Input.
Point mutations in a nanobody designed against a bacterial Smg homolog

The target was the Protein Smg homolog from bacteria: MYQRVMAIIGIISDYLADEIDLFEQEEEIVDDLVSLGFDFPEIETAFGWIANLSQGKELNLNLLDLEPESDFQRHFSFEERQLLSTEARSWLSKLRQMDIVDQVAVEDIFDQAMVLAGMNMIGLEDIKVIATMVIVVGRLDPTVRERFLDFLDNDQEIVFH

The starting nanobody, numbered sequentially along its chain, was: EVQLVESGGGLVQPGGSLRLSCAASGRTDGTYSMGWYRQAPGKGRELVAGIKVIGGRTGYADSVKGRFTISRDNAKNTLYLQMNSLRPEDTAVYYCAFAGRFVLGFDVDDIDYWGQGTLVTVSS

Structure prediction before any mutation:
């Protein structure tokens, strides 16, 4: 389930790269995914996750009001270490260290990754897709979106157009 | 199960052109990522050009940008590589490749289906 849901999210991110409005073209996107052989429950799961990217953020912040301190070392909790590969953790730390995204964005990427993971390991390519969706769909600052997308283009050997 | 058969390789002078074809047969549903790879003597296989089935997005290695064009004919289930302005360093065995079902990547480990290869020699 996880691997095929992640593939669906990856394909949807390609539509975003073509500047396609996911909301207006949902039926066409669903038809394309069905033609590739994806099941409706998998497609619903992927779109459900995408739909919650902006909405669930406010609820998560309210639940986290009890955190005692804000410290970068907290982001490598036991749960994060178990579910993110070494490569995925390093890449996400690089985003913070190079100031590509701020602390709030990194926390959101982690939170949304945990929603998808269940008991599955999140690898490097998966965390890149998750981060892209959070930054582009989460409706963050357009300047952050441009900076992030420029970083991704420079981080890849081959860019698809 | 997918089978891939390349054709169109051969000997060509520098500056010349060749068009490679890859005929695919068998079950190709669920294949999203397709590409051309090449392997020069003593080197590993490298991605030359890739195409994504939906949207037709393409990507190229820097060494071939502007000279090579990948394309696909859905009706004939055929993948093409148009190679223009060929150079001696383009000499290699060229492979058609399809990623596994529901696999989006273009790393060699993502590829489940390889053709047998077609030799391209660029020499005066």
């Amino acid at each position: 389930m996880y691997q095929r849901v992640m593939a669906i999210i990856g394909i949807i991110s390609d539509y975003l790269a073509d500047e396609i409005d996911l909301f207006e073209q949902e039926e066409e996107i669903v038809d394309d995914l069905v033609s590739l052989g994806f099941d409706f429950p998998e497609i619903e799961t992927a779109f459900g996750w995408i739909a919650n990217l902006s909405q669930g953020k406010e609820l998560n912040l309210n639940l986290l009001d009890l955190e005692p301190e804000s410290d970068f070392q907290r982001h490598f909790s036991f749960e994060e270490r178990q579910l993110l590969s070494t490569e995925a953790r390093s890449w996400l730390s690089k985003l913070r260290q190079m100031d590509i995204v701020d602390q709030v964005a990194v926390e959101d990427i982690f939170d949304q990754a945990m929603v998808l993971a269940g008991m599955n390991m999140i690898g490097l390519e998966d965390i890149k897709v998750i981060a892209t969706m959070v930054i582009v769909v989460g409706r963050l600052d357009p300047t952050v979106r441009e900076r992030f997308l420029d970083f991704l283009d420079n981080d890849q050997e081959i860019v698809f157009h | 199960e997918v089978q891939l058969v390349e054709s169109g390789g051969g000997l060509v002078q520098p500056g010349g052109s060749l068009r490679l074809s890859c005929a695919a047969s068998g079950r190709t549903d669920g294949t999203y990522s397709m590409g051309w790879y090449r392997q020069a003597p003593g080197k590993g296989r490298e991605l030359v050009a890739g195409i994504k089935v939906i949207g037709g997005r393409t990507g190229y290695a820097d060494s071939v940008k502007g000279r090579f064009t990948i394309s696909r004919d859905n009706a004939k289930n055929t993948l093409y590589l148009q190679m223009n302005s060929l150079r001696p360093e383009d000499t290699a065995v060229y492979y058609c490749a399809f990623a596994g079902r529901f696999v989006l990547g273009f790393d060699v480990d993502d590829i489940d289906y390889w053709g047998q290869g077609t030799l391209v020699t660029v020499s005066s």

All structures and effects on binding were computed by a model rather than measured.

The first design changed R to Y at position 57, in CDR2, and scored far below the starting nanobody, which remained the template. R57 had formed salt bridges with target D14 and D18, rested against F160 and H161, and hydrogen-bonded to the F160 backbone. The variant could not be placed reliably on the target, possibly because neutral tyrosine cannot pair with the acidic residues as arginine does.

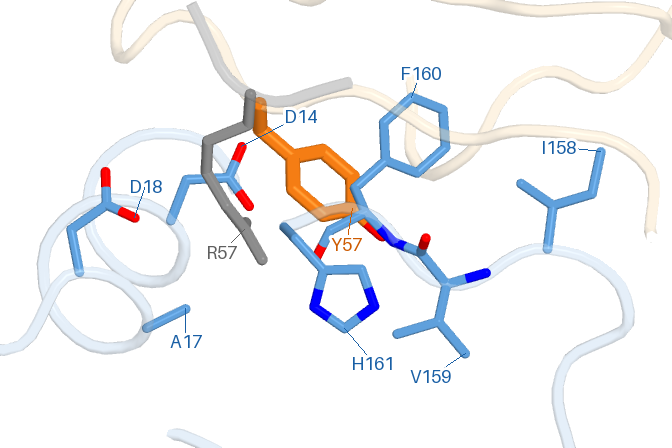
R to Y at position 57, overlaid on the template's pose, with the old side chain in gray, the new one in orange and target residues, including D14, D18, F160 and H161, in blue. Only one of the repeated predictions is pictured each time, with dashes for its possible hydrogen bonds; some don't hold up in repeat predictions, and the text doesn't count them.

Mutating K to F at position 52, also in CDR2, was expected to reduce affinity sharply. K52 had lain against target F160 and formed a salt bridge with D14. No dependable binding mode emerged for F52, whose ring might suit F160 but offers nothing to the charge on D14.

Instructions for the task. Repeat the records above word for word, keeping no pictures in the copy.

Written solution.
Point mutations in a nanobody designed against a bacterial Smg homolog

The target was the Protein Smg homolog from bacteria: MYQRVMAIIGIISDYLADEIDLFEQEEEIVDDLVSLGFDFPEIETAFGWIANLSQGKELNLNLLDLEPESDFQRHFSFEERQLLSTEARSWLSKLRQMDIVDQVAVEDIFDQAMVLAGMNMIGLEDIKVIATMVIVVGRLDPTVRERFLDFLDNDQEIVFH

The starting nanobody, numbered sequentially along its chain, was: EVQLVESGGGLVQPGGSLRLSCAASGRTDGTYSMGWYRQAPGKGRELVAGIKVIGGRTGYADSVKGRFTISRDNAKNTLYLQMNSLRPEDTAVYYCAFAGRFVLGFDVDDIDYWGQGTLVTVSS

Structure prediction before any mutation:
């Protein structure tokens, strides 16, 4: 389930790269995914996750009001270490260290990754897709979106157009 | 199960052109990522050009940008590589490749289906 849901999210991110409005073209996107052989429950799961990217953020912040301190070392909790590969953790730390995204964005990427993971390991390519969706769909600052997308283009050997 | 058969390789002078074809047969549903790879003597296989089935997005290695064009004919289930302005360093065995079902990547480990290869020699 996880691997095929992640593939669906990856394909949807390609539509975003073509500047396609996911909301207006949902039926066409669903038809394309069905033609590739994806099941409706998998497609619903992927779109459900995408739909919650902006909405669930406010609820998560309210639940986290009890955190005692804000410290970068907290982001490598036991749960994060178990579910993110070494490569995925390093890449996400690089985003913070190079100031590509701020602390709030990194926390959101982690939170949304945990929603998808269940008991599955999140690898490097998966965390890149998750981060892209959070930054582009989460409706963050357009300047952050441009900076992030420029970083991704420079981080890849081959860019698809 | 997918089978891939390349054709169109051969000997060509520098500056010349060749068009490679890859005929695919068998079950190709669920294949999203397709590409051309090449392997020069003593080197590993490298991605030359890739195409994504939906949207037709393409990507190229820097060494071939502007000279090579990948394309696909859905009706004939055929993948093409148009190679223009060929150079001696383009000499290699060229492979058609399809990623596994529901696999989006273009790393060699993502590829489940390889053709047998077609030799391209660029020499005066």
């Amino acid at each position: 389930m996880y691997q095929r849901v992640m593939a669906i999210i990856g394909i949807i991110s390609d539509y975003l790269a073509d500047e396609i409005d996911l909301f207006e073209q949902e039926e066409e996107i669903v038809d394309d995914l069905v033609s590739l052989g994806f099941d409706f429950p998998e497609i619903e799961t992927a779109f459900g996750w995408i739909a919650n990217l902006s909405q669930g953020k406010e609820l998560n912040l309210n639940l986290l009001d009890l955190e005692p301190e804000s410290d970068f070392q907290r982001h490598f909790s036991f749960e994060e270490r178990q579910l993110l590969s070494t490569e995925a953790r390093s890449w996400l730390s690089k985003l913070r260290q190079m100031d590509i995204v701020d602390q709030v964005a990194v926390e959101d990427i982690f939170d949304q990754a945990m929603v998808l993971a269940g008991m599955n390991m999140i690898g490097l390519e998966d965390i890149k897709v998750i981060a892209t969706m959070v930054i582009v769909v989460g409706r963050l600052d357009p300047t952050v979106r441009e900076r992030f997308l420029d970083f991704l283009d420079n981080d890849q050997e081959i860019v698809f157009h | 199960e997918v089978q891939l058969v390349e054709s169109g390789g051969g000997l060509v002078q520098p500056g010349g052109s060749l068009r490679l074809s890859c005929a695919a047969s068998g079950r190709t549903d669920g294949t999203y990522s397709m590409g051309w790879y090449r392997q020069a003597p003593g080197k590993g296989r490298e991605l030359v050009a890739g195409i994504k089935v939906i949207g037709g997005r393409t990507g190229y290695a820097d060494s071939v940008k502007g000279r090579f064009t990948i394309s696909r004919d859905n009706a004939k289930n055929t993948l093409y590589l148009q190679m223009n302005s060929l150079r001696p360093e383009d000499t290699a065995v060229y492979y058609c490749a399809f990623a596994g079902r529901f696999v989006l990547g273009f790393d060699v480990d993502d590829i489940d289906y390889w053709g047998q290869g077609t030799l391209v020699t660029v020499s005066s």

All structures and effects on binding were computed by a model rather than measured.

The first design changed R to Y at position 57, in CDR2, and scored far below the starting nanobody, which remained the template. R57 had formed salt bridges with target D14 and D18, rested against F160 and H161, and hydrogen-bonded to the F160 backbone. The variant could not be placed reliably on the target, possibly because neutral tyrosine cannot pair with the acidic residues as arginine does.

R to Y at position 57, overlaid on the template's pose, with the old side chain in gray, the new one in orange and target residues, including D14, D18, F160 and H161, in blue. Only one of the repeated predictions is pictured each time, with dashes for its possible hydrogen bonds; some don't hold up in repeat predictions, and the text doesn't count them.

Mutating K to F at position 52, also in CDR2, was expected to reduce affinity sharply. K52 had lain against target F160 and formed a salt bridge with D14. No dependable binding mode emerged for F52, whose ring might suit F160 but offers nothing to the charge on D14.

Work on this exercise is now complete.